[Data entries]
------------------------------------

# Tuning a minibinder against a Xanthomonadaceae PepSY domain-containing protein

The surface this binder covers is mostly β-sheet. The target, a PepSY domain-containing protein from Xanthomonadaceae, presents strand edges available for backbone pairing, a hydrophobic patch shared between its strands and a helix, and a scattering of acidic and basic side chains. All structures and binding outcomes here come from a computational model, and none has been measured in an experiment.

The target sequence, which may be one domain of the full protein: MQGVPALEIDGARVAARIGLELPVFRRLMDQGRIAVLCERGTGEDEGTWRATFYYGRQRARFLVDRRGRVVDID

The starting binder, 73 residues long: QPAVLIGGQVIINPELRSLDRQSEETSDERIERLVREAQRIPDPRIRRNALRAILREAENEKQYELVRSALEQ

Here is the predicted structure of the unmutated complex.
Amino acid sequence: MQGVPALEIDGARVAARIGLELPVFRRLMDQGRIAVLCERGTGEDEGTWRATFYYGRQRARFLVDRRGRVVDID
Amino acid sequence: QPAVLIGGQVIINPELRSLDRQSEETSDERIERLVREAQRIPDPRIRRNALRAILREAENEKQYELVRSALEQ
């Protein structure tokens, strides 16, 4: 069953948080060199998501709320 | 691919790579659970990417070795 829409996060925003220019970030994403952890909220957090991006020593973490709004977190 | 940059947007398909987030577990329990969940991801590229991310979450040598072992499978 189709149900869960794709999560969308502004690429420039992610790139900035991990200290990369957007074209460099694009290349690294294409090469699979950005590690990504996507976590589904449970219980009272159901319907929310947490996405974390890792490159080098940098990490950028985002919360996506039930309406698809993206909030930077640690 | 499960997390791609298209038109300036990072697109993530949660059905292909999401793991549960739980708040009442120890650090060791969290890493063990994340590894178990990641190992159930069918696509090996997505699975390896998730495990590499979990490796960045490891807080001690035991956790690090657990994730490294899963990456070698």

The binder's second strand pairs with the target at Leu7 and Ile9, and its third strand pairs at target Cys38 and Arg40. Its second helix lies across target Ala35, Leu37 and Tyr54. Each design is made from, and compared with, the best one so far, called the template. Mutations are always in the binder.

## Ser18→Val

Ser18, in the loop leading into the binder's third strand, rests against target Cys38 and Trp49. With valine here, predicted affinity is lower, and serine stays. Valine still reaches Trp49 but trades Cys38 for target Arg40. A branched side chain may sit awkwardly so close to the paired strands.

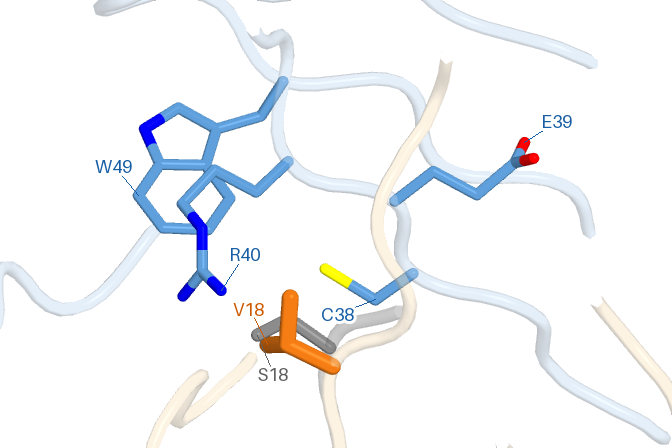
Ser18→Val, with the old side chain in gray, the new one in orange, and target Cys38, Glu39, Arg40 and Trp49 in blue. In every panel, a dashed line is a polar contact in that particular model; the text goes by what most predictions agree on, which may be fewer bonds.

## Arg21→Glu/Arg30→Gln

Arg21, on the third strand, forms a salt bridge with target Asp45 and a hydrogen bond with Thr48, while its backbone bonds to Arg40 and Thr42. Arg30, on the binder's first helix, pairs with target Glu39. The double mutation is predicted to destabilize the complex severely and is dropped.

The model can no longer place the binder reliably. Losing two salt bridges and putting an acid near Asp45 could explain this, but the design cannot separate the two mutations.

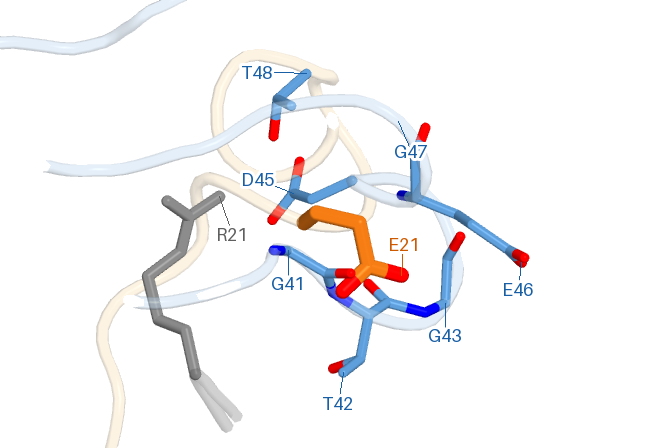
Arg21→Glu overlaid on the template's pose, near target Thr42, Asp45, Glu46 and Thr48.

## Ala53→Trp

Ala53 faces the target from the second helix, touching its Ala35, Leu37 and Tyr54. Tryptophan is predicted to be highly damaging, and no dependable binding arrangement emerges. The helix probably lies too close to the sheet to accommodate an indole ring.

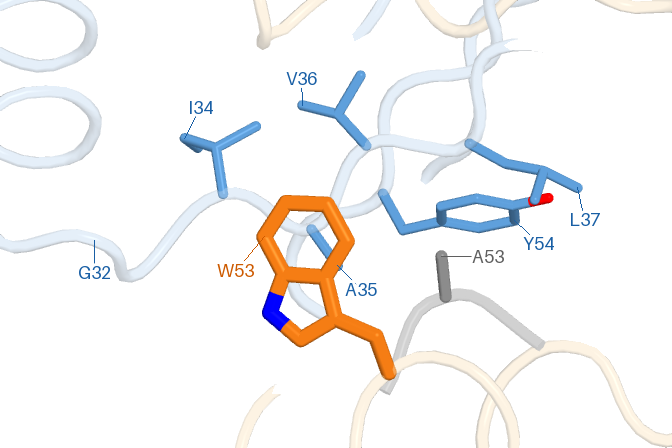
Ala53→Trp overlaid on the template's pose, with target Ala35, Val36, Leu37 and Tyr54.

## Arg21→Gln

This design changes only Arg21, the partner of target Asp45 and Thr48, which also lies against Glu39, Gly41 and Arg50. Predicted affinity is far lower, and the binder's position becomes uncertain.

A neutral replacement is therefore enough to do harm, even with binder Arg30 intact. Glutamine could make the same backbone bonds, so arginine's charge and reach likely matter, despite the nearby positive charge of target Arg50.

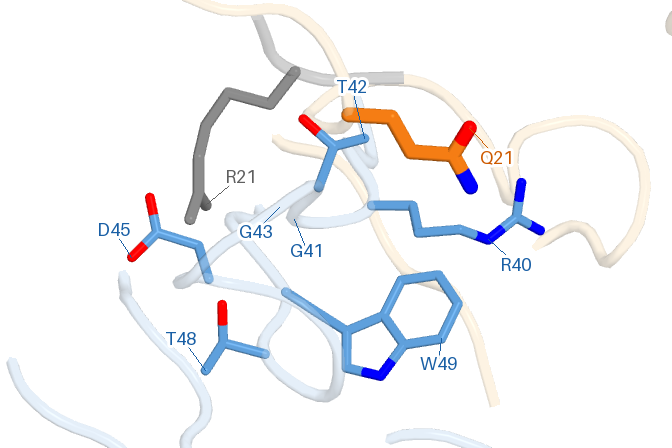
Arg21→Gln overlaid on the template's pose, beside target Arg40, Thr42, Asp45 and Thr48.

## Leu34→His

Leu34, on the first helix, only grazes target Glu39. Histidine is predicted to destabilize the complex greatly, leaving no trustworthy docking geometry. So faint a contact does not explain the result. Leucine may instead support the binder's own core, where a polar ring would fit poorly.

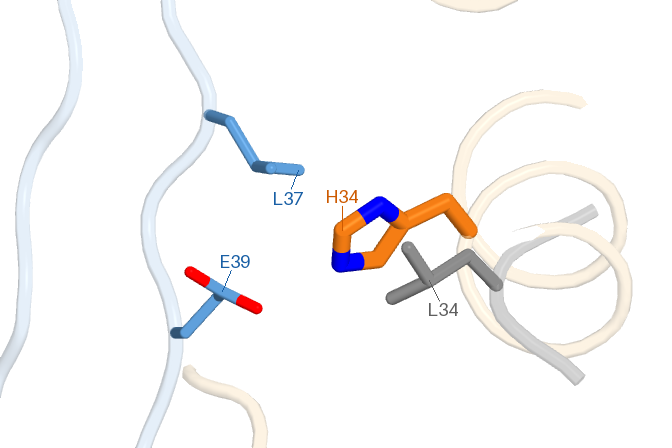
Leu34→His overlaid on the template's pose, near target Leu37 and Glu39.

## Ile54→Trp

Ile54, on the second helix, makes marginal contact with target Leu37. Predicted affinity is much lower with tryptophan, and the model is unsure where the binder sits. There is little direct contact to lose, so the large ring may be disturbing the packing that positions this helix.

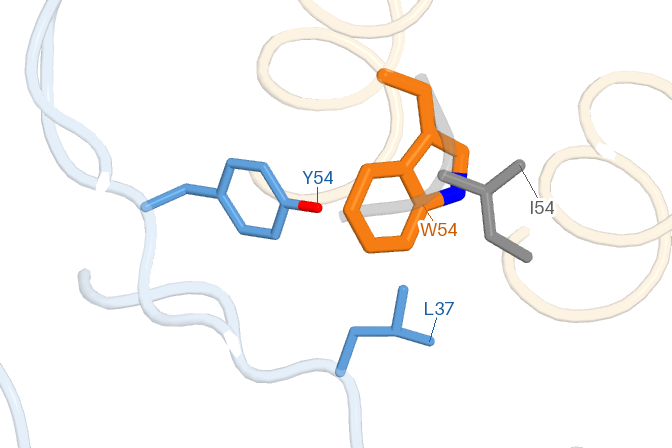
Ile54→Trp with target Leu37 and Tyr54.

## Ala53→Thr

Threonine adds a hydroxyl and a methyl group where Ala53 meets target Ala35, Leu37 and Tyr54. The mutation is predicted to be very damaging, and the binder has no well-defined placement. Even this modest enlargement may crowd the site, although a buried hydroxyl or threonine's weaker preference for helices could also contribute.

------------------------------------

## ABOUT THIS TASK
Return exactly, and only, the lines above starting at the line that contains "Arg21→Gln overlaid on" and ending at the line that contains "Leu34, on the".

## ANSWER SPACE
Arg21→Gln overlaid on the template's pose, beside target Arg40, Thr42, Asp45 and Thr48.

## Leu34→His

Leu34, on the first helix, only grazes target Glu39. Histidine is predicted to destabilize the complex greatly, leaving no trustworthy docking geometry. So faint a contact does not explain the result. Leucine may instead support the binder's own core, where a polar ring would fit poorly.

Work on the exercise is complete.